Description of the task: Starting with the line that contains "Thr21 to Glu, with" and stopping after the line that contains "Round 3 changed", return each line below exactly as written, with no others.

*** Opening of Records to use ***

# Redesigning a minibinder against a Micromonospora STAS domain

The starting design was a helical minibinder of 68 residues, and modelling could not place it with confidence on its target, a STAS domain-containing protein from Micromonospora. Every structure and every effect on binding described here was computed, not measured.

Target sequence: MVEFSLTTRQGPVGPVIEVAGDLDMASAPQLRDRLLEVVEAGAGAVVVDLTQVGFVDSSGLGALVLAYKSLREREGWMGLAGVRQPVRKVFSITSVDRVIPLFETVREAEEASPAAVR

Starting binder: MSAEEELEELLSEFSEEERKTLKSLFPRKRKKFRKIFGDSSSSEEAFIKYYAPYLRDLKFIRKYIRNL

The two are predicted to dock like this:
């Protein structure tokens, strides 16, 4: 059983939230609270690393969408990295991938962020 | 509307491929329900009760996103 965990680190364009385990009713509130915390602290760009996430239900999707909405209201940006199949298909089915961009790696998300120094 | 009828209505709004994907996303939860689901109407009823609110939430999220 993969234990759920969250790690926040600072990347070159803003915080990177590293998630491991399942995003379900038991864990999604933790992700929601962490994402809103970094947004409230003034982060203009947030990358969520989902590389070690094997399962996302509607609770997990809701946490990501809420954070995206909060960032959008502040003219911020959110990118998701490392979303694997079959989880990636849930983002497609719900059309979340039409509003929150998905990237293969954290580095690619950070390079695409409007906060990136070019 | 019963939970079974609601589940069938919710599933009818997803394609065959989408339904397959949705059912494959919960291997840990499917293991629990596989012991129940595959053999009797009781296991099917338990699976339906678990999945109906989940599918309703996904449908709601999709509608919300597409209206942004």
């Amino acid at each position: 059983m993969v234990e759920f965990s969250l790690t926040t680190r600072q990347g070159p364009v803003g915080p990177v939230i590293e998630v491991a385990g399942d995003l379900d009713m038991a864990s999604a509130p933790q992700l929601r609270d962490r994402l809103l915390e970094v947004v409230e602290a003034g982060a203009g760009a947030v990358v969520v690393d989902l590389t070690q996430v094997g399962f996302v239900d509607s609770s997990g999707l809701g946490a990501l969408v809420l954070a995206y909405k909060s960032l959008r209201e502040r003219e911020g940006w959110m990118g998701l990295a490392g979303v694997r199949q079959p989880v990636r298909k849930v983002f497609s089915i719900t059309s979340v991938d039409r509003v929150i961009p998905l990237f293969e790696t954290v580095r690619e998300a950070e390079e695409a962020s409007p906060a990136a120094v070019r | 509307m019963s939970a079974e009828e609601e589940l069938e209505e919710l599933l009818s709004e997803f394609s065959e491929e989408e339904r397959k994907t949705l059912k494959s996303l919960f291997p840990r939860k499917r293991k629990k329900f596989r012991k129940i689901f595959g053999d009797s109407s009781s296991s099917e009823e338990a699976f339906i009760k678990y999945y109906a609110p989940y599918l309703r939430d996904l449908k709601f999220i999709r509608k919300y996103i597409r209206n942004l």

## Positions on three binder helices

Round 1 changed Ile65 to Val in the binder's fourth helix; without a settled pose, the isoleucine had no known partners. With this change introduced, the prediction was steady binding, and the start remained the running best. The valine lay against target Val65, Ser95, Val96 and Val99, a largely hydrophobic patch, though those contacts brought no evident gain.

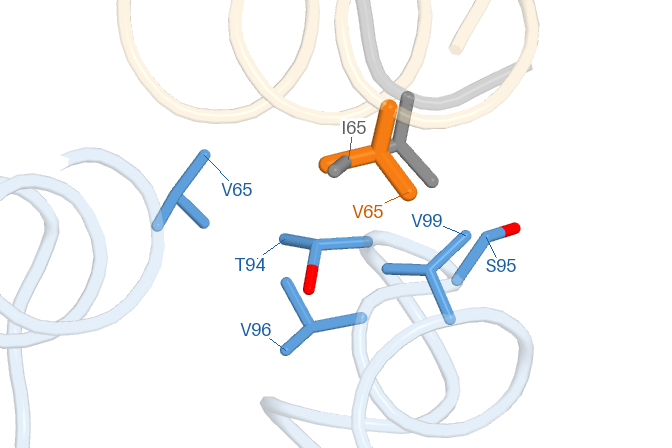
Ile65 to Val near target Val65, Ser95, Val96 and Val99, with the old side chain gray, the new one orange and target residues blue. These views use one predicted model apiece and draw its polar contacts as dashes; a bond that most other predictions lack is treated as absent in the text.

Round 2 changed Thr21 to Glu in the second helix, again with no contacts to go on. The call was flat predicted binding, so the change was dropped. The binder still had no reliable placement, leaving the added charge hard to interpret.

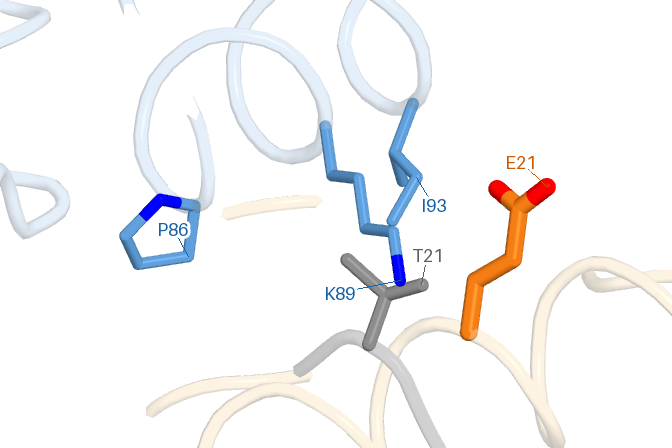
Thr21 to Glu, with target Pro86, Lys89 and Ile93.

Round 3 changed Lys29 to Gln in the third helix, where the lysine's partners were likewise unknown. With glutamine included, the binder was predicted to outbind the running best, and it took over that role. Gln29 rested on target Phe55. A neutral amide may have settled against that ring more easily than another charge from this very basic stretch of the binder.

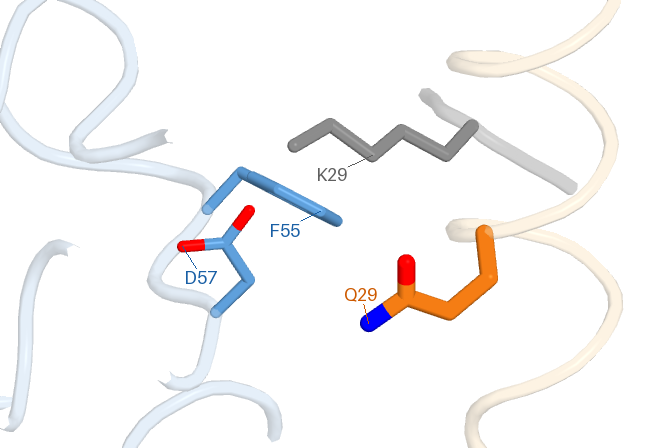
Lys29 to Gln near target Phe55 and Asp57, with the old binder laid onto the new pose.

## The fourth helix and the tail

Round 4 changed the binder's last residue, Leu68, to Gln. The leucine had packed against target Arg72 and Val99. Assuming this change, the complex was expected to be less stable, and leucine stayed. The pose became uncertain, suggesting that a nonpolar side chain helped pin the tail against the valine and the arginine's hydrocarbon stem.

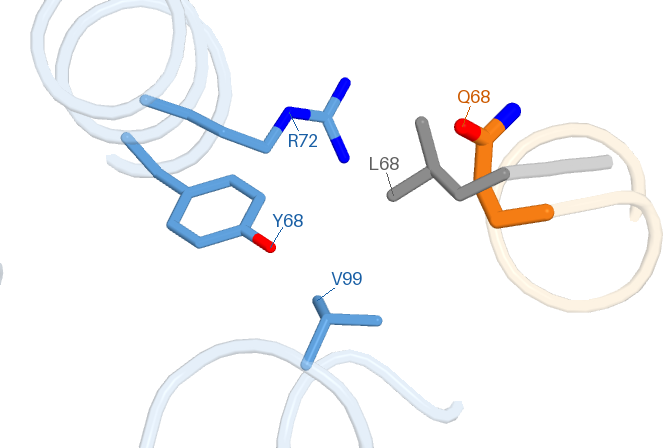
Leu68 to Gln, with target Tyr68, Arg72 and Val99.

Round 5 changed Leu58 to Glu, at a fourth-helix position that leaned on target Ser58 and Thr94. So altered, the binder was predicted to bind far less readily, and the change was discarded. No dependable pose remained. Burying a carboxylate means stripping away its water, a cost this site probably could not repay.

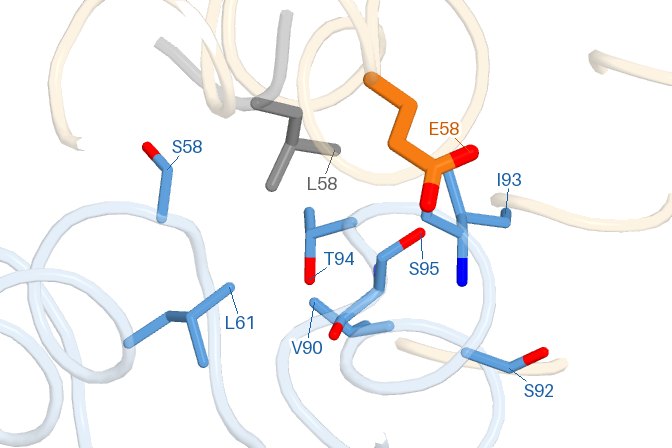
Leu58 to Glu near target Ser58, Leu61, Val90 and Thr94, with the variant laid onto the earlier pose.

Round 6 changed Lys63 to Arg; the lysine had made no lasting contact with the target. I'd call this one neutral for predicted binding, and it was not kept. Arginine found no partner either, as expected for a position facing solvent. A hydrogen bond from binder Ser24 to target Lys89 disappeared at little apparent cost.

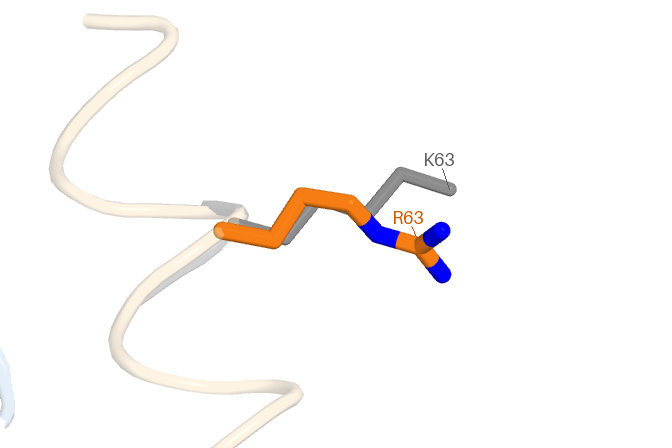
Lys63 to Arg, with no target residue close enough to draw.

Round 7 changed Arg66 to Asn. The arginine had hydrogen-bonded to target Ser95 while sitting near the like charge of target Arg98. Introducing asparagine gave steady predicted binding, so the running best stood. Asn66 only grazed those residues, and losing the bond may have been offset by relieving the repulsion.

*** Close of Records to use ***

Finished task:
Thr21 to Glu, with target Pro86, Lys89 and Ile93.

Round 3 changed Lys29 to Gln in the third helix, where the lysine's partners were likewise unknown. With glutamine included, the binder was predicted to outbind the running best, and it took over that role. Gln29 rested on target Phe55. A neutral amide may have settled against that ring more easily than another charge from this very basic stretch of the binder.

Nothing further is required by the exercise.